Snowflake Surges 35% Premarket on Blowout Earnings and $6B AWS Deal

Snowflake shares rocketed more than 35% in premarket trading Thursday, Benzinga reported, after the cloud data company delivered a quarter that crushed Wall Street expectations and unveiled a landmark infrastructure commitment with Amazon Web Services.

A Quarter That Beat on Every Line

Snowflake’s first-quarter fiscal 2027 revenue reached $1.39 billion, a 33% jump from the same period a year ago. Analysts had penciled in $1.32 billion. The roughly $70 million beat was wide enough to shift sentiment sharply. Management moved quickly to raise its full-year product revenue target to $5.84 billion, implying 31% annual growth. CEO Sridhar Ramaswamy told investors the quarter represented a genuine turning point in the company’s AI monetisation story, not simply a narrative shift.

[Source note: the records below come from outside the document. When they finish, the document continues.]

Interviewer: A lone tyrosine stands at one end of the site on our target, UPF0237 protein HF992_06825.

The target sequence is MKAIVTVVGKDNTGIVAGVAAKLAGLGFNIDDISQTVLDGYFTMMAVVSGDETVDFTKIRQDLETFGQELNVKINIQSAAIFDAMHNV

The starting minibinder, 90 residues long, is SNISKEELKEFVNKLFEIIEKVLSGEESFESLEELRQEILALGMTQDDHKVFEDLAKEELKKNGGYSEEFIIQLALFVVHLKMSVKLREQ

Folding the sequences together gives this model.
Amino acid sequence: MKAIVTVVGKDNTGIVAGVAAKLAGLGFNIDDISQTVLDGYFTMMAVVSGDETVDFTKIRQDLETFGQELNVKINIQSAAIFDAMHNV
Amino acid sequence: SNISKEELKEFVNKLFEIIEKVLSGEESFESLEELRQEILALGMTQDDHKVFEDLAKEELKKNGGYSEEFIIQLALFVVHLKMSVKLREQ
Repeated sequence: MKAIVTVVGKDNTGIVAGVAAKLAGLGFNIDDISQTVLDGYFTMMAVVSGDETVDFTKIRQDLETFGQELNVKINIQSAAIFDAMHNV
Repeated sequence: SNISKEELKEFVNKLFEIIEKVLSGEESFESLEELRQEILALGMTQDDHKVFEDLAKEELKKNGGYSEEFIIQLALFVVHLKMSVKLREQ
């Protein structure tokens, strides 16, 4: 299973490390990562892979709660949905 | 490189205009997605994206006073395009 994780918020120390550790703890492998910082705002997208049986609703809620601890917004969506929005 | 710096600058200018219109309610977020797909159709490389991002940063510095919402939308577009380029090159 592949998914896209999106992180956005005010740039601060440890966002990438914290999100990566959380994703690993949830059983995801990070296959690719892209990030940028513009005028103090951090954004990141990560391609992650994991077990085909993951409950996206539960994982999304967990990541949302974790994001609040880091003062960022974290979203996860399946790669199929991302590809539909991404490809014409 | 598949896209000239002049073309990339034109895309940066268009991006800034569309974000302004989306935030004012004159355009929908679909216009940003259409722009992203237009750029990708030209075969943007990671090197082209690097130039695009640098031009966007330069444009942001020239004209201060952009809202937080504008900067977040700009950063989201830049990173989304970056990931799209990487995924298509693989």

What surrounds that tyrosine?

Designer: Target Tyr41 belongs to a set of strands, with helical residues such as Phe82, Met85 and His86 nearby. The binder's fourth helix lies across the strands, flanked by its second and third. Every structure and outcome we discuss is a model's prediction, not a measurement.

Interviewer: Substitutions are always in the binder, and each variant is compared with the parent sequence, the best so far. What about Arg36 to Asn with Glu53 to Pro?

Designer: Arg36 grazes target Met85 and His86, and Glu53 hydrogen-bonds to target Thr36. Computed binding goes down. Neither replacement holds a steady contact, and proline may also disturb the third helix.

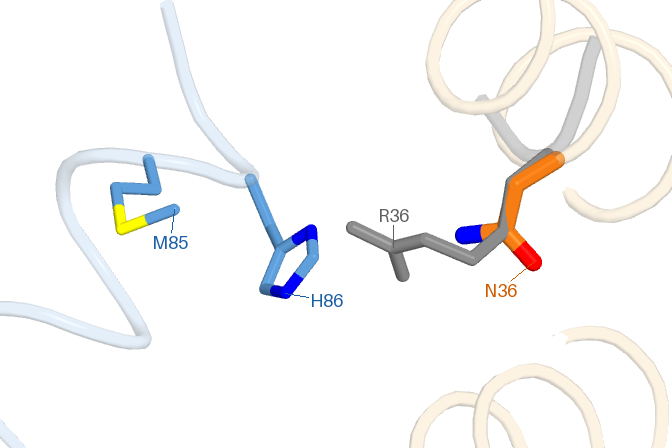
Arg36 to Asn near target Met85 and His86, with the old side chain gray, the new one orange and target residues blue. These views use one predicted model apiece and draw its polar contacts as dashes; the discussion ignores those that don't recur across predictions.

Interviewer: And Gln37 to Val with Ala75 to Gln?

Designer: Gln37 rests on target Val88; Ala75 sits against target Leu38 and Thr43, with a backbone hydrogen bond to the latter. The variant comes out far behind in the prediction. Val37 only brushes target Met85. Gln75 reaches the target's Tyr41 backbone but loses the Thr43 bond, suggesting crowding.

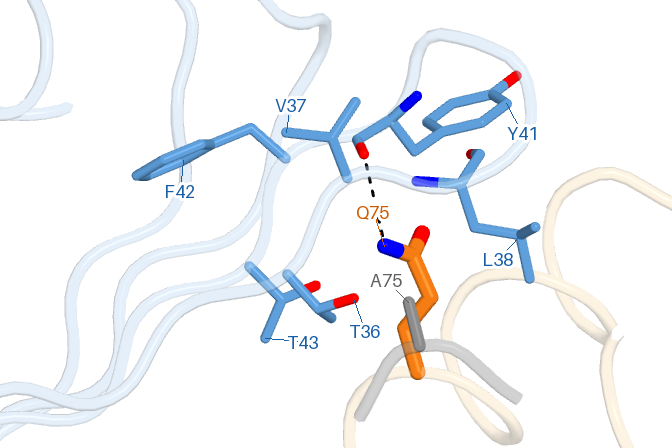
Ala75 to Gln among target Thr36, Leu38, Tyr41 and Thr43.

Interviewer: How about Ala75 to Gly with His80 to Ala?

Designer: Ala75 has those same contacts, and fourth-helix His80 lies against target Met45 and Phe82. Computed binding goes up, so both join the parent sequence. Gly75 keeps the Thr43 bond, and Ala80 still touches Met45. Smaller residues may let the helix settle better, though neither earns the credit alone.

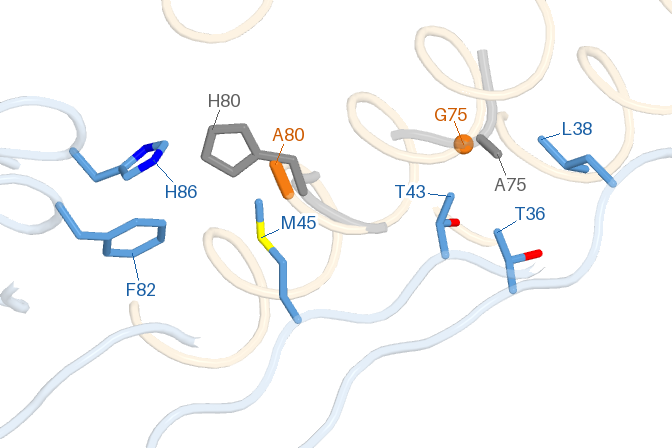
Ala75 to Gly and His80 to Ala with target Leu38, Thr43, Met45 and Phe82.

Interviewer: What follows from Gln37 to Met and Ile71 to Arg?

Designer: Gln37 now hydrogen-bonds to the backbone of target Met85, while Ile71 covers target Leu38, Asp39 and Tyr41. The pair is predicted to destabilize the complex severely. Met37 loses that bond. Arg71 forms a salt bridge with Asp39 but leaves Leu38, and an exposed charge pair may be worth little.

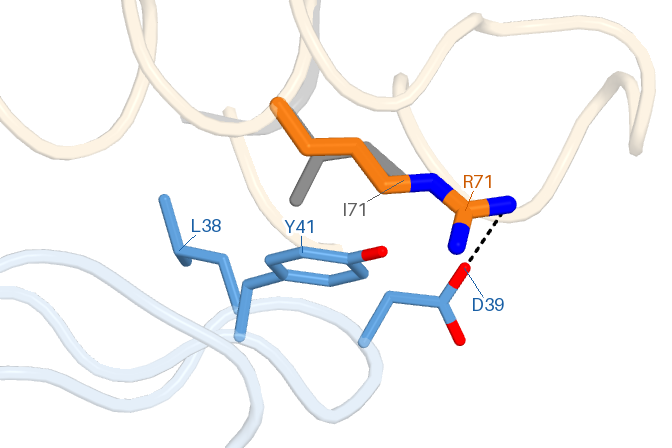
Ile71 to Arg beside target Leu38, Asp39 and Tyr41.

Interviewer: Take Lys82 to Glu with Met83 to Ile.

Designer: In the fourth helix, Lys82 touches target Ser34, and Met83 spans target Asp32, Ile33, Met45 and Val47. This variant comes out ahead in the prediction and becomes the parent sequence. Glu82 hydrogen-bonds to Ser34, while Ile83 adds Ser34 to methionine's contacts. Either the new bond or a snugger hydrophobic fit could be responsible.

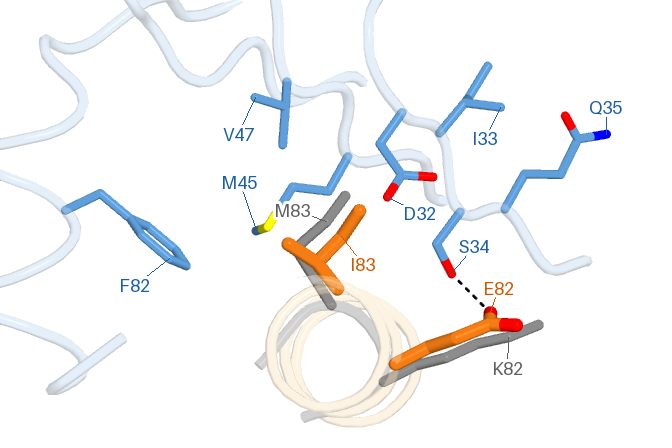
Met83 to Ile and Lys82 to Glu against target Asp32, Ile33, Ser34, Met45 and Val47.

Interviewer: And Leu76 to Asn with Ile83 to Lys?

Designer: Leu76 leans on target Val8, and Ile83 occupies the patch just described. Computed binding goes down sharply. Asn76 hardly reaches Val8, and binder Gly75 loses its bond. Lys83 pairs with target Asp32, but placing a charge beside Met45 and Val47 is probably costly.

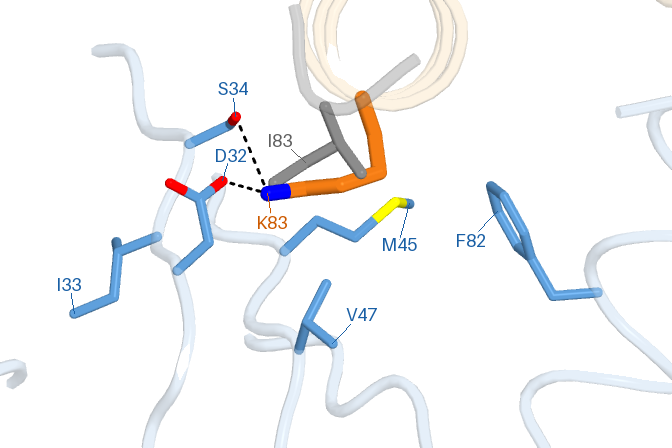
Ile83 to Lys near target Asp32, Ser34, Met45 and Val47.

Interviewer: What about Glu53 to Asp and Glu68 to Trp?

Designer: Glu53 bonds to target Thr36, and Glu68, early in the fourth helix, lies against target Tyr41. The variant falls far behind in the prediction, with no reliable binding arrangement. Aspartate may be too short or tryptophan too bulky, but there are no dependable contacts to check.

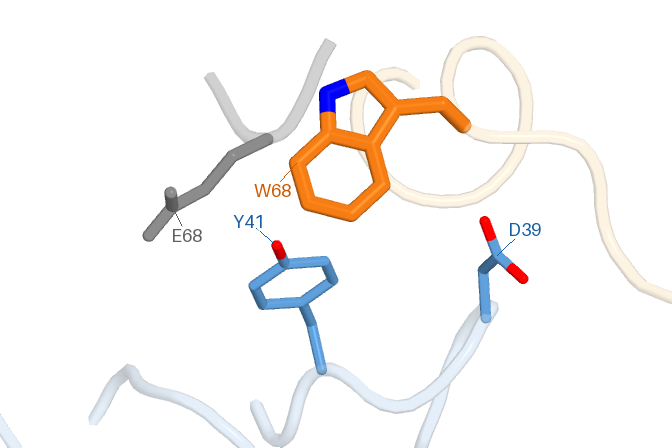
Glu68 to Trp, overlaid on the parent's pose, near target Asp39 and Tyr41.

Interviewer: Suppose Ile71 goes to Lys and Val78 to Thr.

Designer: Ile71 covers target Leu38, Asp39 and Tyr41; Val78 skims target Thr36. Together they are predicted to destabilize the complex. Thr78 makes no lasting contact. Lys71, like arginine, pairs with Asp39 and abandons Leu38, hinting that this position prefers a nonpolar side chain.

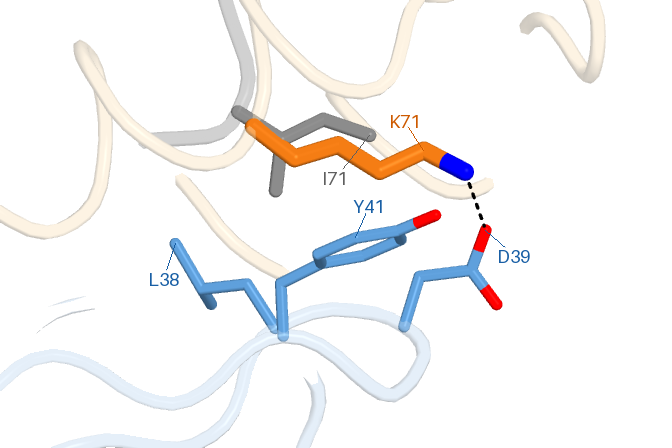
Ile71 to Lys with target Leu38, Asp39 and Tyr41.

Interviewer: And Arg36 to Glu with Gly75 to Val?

The $6 Billion Snowflake AWS Deal

Anchoring the bullish update was a freshly signed multi-year agreement with Amazon‘s AWS unit valued at $6 billion. The pact is structured to accelerate enterprise AI adoption while simultaneously reducing cloud compute costs for customers. Ramaswamy described Snowflake as the connective tissue running through modern corporate data operations. Two internal tools are driving that positioning. Cortex Code, which reached general availability in February, has already attracted more than 7,100 active accounts. Snowflake Intelligence is the second product deepening platform dependency for enterprise clients.

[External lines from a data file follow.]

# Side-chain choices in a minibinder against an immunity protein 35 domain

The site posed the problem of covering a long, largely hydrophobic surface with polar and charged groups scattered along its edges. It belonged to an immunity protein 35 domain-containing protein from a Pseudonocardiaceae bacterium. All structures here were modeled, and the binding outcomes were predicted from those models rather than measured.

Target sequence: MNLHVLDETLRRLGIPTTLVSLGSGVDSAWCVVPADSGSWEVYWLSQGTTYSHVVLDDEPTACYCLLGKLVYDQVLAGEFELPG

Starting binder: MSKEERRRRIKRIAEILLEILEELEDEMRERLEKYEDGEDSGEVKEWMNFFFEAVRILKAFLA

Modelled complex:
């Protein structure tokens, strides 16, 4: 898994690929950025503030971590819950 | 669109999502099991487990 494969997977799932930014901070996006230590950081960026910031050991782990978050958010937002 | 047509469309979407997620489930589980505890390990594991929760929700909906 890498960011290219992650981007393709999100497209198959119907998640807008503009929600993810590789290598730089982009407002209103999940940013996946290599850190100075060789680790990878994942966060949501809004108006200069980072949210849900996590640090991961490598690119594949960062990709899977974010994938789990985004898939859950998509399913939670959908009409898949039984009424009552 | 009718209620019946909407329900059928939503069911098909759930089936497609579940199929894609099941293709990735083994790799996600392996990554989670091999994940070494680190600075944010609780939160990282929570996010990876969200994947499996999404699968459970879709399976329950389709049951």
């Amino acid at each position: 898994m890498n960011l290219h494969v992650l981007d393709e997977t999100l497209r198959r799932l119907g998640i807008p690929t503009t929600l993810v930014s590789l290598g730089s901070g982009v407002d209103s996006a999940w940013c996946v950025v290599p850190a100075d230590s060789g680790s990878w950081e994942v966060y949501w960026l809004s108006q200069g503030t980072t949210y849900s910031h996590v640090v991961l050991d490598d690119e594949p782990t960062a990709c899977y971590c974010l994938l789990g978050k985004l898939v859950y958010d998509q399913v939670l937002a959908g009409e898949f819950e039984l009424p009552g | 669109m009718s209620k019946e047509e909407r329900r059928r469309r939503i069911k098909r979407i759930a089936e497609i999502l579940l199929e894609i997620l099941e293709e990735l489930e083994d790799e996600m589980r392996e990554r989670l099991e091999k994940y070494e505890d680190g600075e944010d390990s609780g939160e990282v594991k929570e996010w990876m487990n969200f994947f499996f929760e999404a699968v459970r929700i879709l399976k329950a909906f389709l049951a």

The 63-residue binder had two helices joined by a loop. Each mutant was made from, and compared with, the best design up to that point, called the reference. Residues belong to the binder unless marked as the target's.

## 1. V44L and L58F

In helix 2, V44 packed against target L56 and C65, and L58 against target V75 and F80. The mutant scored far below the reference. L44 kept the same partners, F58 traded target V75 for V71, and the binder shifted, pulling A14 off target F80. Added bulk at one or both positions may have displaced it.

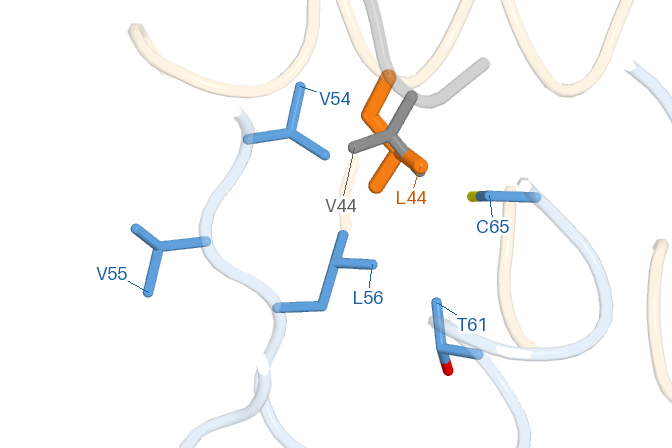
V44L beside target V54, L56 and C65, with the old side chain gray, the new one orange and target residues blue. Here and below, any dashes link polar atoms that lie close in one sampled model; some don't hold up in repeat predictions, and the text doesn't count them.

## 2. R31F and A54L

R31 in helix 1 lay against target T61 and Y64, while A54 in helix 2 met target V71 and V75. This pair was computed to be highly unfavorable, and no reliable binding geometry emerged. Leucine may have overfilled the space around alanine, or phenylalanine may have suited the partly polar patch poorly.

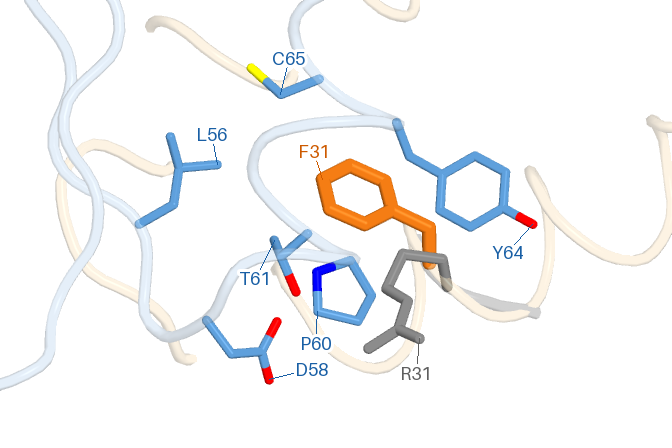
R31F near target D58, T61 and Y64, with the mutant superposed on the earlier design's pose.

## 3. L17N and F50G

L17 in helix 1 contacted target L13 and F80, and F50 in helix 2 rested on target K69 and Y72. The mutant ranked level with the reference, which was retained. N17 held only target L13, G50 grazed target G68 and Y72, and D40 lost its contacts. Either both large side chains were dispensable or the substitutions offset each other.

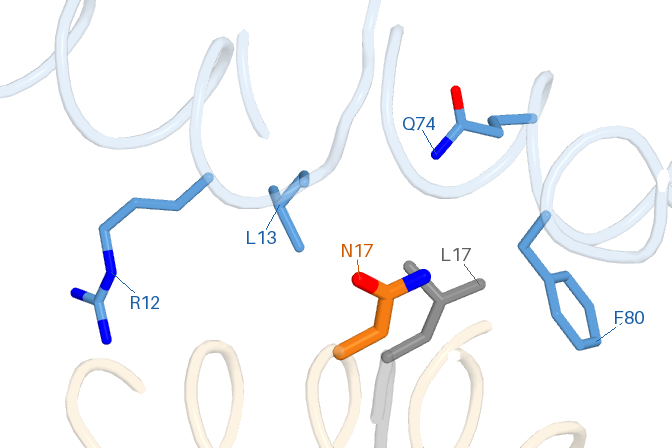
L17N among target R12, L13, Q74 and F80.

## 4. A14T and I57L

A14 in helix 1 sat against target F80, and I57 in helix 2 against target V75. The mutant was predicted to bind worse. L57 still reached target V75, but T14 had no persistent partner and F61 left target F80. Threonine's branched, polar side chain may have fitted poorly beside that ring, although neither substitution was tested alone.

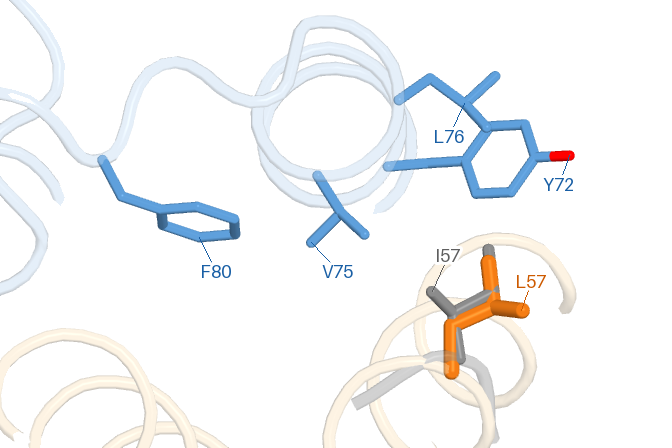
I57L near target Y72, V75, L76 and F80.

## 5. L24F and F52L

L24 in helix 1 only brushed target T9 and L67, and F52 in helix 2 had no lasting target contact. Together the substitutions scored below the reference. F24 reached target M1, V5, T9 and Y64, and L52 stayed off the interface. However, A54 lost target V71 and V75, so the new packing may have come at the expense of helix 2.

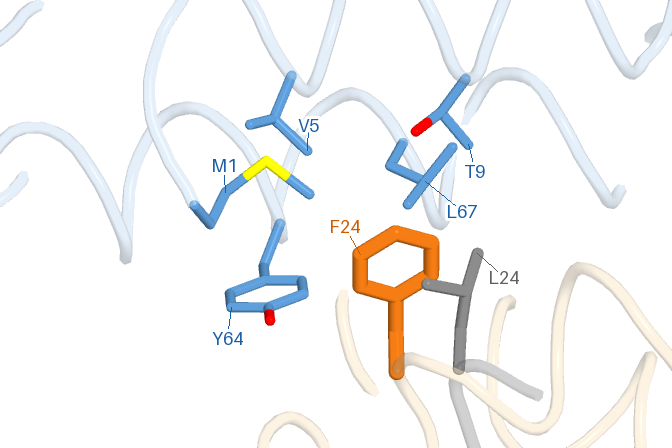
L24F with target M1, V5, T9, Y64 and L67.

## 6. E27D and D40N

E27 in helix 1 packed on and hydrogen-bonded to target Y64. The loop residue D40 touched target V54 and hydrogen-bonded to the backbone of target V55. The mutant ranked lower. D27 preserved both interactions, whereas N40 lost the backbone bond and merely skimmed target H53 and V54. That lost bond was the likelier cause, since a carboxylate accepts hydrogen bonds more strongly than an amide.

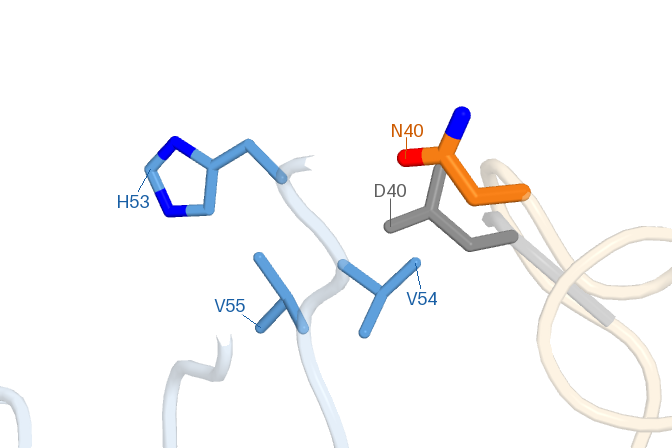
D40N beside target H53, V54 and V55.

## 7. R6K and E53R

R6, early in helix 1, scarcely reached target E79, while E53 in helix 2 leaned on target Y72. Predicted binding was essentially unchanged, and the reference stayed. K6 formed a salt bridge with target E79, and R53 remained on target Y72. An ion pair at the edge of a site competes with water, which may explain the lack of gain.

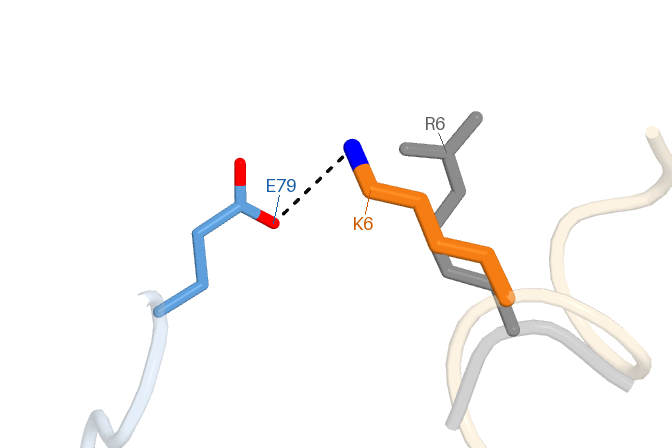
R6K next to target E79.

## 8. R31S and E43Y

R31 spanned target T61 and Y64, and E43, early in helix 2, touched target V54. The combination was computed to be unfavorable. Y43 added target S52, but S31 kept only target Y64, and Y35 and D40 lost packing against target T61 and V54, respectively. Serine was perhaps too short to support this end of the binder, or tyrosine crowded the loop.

Background: A Stock Under Pressure Before Thursday

The surge arrives after a difficult stretch for SNOW. Heading into Thursday, the stock had shed roughly 20% year-to-date, badly underperforming the Nasdaq Composite’s near-15% gain over the same window. Over six months the decline was steeper still, approaching 30%. Investors had grown impatient waiting for AI spending across the enterprise sector to show up in actual vendor revenue rather than management commentary.

Margin Discipline Adds to the Bullish Case

Beyond revenue, Snowflake’s cost story impressed analysts. Non-GAAP operating margin widened by more than 300 basis points year-over-year to reach 12%. The company added just 17 net organic hires during the entire quarter, a deliberately lean approach to headcount. Full-year operating margin guidance was lifted to 13.5%. Chief Financial Officer Brian Robins called the shift in AI revenue opportunity a step-change rather than incremental progress. Patrick Moorhead, chief analyst at Moor Insights and Strategy, said the results could fundamentally re-rate how markets value data platform companies, arguing that improving unit economics now support the growth story structurally.